– Опять ваши мешки мешают! – закричал он. Но все мешки были аккуратно сложены сзади.
– Смазка загустела, замерзла совсем, товарищ сержант, – тихо сказал Белкин.
Через мост промчалась в обратном направлении машина разведки. Валерка Косотруб крикнул, перегибаясь через борт:
– Эй, на шаланде! Усы не обморозили?
Замерзшие зенитчики не отвечали на шутку. «Этому черту Валерке хоть бы что, – подумал Сомин, – мороз его не берет и снаряжение не мешает».
Вслед за полуторкой разведки шли боевые машины. На крыле одной из них стоял лейтенант Земсков. Спрыгнув на ходу, он приказал Сомину:
– Следовать за колонной.
Через полчаса дивизион был уже в казармах. В кабинете командира части шел разбор учебной тревоги, а в столовой дневальные не поспевали разносить миски со щами и жирной бараниной.
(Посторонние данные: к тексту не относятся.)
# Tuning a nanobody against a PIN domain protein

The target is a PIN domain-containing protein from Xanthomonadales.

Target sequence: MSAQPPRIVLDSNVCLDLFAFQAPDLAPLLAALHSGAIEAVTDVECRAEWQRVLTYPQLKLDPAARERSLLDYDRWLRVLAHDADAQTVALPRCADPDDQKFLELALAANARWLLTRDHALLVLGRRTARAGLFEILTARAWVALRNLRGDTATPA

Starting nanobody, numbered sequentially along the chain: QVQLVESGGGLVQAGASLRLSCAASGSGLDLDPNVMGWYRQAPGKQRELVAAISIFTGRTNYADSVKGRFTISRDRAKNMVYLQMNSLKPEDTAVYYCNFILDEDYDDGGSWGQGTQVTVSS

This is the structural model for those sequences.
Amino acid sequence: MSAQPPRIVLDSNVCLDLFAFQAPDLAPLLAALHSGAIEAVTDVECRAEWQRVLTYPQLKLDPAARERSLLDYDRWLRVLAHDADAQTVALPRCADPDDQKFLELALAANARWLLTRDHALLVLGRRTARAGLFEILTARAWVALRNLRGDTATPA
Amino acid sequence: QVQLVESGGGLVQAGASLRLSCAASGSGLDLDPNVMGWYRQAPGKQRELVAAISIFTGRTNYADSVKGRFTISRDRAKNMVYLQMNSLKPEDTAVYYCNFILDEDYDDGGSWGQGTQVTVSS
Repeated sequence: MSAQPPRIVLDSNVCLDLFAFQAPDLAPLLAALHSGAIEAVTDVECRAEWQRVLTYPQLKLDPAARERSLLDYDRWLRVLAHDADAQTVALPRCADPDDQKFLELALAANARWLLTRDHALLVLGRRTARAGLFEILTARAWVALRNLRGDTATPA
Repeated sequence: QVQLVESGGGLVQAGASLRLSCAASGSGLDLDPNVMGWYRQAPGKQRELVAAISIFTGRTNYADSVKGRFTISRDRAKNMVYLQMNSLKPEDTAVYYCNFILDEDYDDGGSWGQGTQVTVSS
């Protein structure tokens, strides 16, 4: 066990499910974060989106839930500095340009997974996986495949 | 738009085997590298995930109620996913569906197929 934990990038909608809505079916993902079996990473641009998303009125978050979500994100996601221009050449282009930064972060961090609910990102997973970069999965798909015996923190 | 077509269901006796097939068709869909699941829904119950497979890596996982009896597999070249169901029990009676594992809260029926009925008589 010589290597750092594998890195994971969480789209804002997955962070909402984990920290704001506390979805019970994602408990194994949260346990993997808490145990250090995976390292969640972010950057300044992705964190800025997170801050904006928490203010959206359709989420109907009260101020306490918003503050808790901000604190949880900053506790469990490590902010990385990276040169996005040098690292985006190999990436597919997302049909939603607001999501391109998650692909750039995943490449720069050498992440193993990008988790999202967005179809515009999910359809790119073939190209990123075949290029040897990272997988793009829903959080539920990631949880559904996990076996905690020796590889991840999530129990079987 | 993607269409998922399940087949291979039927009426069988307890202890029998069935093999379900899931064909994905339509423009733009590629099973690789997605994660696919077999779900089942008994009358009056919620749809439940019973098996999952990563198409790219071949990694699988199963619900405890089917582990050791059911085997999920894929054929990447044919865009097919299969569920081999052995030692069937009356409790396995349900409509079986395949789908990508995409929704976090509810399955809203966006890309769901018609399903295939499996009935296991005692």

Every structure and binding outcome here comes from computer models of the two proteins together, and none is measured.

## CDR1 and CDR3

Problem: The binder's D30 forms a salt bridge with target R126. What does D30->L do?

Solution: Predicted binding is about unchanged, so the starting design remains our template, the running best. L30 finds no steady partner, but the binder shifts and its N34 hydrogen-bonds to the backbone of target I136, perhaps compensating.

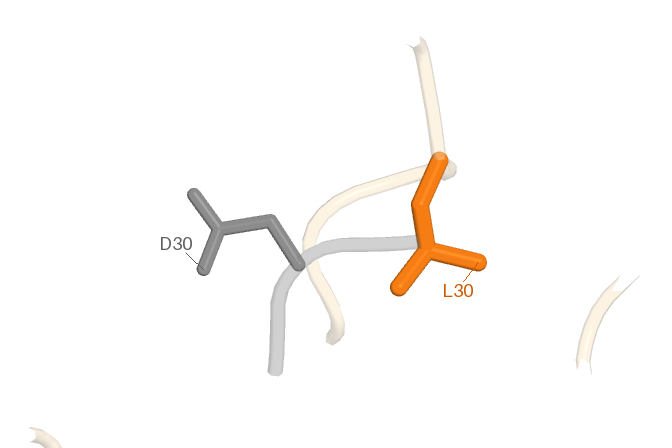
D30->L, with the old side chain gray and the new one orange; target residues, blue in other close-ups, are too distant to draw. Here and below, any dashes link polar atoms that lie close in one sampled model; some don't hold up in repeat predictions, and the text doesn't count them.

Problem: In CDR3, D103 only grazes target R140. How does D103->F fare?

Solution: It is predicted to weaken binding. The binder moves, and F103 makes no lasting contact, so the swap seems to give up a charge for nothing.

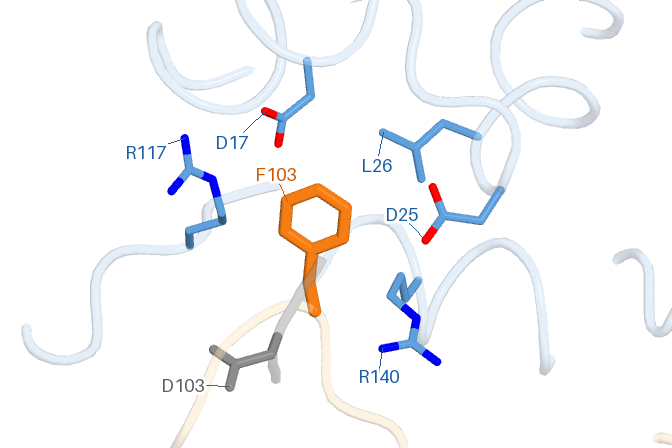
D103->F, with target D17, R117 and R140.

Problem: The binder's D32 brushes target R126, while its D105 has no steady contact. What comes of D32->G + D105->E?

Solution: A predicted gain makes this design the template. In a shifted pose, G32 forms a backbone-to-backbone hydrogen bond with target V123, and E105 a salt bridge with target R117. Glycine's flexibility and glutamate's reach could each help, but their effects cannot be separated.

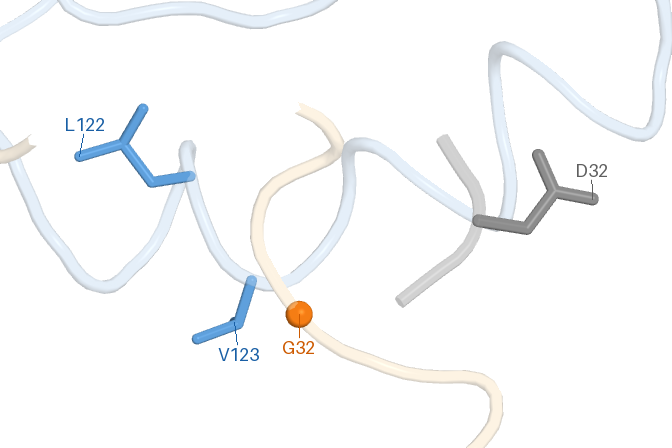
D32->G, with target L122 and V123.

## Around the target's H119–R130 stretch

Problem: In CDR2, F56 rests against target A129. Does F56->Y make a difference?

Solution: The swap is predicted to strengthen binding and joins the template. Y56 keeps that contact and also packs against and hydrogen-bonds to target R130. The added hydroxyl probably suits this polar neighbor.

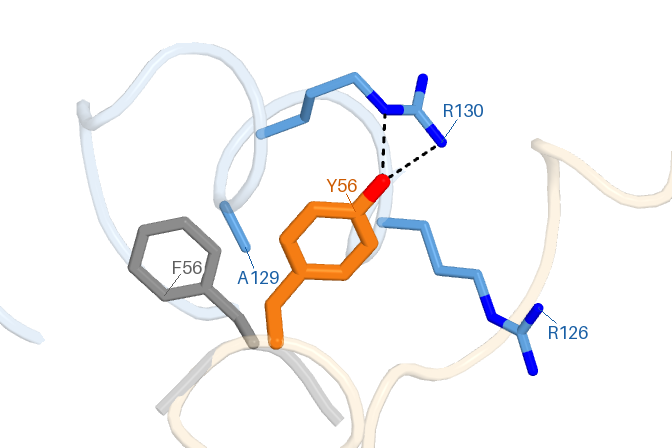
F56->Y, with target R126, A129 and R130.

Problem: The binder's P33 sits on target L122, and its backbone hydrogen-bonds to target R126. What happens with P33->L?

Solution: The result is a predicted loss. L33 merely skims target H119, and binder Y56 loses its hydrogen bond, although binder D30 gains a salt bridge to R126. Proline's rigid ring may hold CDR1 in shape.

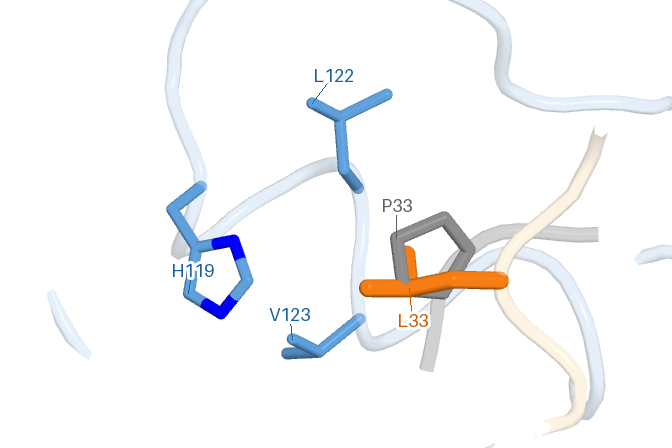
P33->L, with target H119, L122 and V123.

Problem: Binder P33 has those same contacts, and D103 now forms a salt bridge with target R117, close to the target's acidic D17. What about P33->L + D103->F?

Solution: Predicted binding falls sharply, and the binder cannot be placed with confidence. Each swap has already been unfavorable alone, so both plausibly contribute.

Только теперь Сомин узнал, что произошло с его водителем. В санчасти установили тяжелое отравление, видимо рыбой. Пострадавшего пришлось отправить в госпиталь.
– Отличились, Сомин! – сказал комиссар. – Почему не проследили, в каком виде возвратился из города ваш подчиненный? Вы знаете, что полагается за невыход боевой техники по тревоге?
– Трибунал, – мрачно ответил Сомин.
Рядом стоял лейтенант Земсков. Разговор с комиссаром был у него несколькими минутами раньше. Это видно было по лицу лейтенанта. Когда командир батареи и сержант вышли от комиссара, Земсков не сказал Сомину ни слова. Он пришел в командирское общежитие и, как был в шинели, с биноклем и пистолетом, лег на свою койку. «Недоглядел!..»
А Сомин, забравшись под одеяло, не думал ни о чем. Мысли оцепенели. Потом, уже в полусне, отогревшись, он приподнялся на койке и тихо сказал, глядя на своих спящих подчиненных:
– Никакой я не командир… – Он вспомнил, как Арсеньев принимал от адмирала флаг миноносца, и ему стало совсем горько. Но сон все-таки был сильнее. Сомин хотел представить себе нахмуренное лицо комиссара, но не смог. Он уже покоился в том густом свинцовом сне, который не знает ни мыслей, ни сновидений.
Глава III
МОСКВА – ЗА НАМИ
1. Первый залп
Тревоги теперь бывали часто. Громовой окрик вахтенного: «Боевая тревога!» – раздавался то во время обеда, то под утро, перед самым подъемом. Он заставлял людей вскакивать из-за стола, отбросив ложку, или скатываться кубарем с постели.
Дивизион жил по готовности номер один. Моторам не давали остыть. Ночью каждые два часа их прогревали. Этот сдержанный рокот среди ночи не позволял даже во сне забыть о том, что часть с минуты на минуту могут вызвать на фронт. Спали одевшись, с гранатами, с пистолетами, с уложенными вещмешками под головой. Надрывно выли сирены. Их заунывное пение уже не пугало. Оно раздражало.
Газетные шапки бросались в глаза черными крупными буквами: «Кровавые орды фашистов рвутся к Москве. Остановить и опрокинуть смертельного врага!»
Но враг не останавливался. На политинформациях матросам говорили: «Положение на фронте ухудшилось. Бои идут под Вязьмой, Брянском, Калинином». Каждый день появлялось новое направление.
Ночью, когда затихал шум города, в морозном воздухе явственно слышалось дыхание близкого фронта.
В одну из таких ночей Сомин был начальником караула. Сидя за столиком в караульном помещении, он писал письмо. Только вчера пришло первое письмо от родных.
«Они считают, что я на фронте, волнуются, – думал Сомин, – а я сижу в теплых казармах и до сих пор еще не видел передовой. Наверно, родителям приходится труднее, чем мне. Как они там, на Урале? Отец в третий раз просился на фронт, несмотря на то что ему под шестьдесят. Не пустили. Мать пишет: „Здорово бушевал“, но пришлось остаться на заводе начальником цеха. А мать, конечно, вместе с ним. Всегда вместе, с тех пор как повстречались в девятнадцатом не то под Вапняркой, не то под Каховкой. Мама, наверно, была очень красивая тогда. Таких теперь и не встретишь, конечно не считая Маринки. Она даже слишком красивая», – думал Сомин. Ему казалось, что все, кто знает Маринку, должны быть влюблены в нее.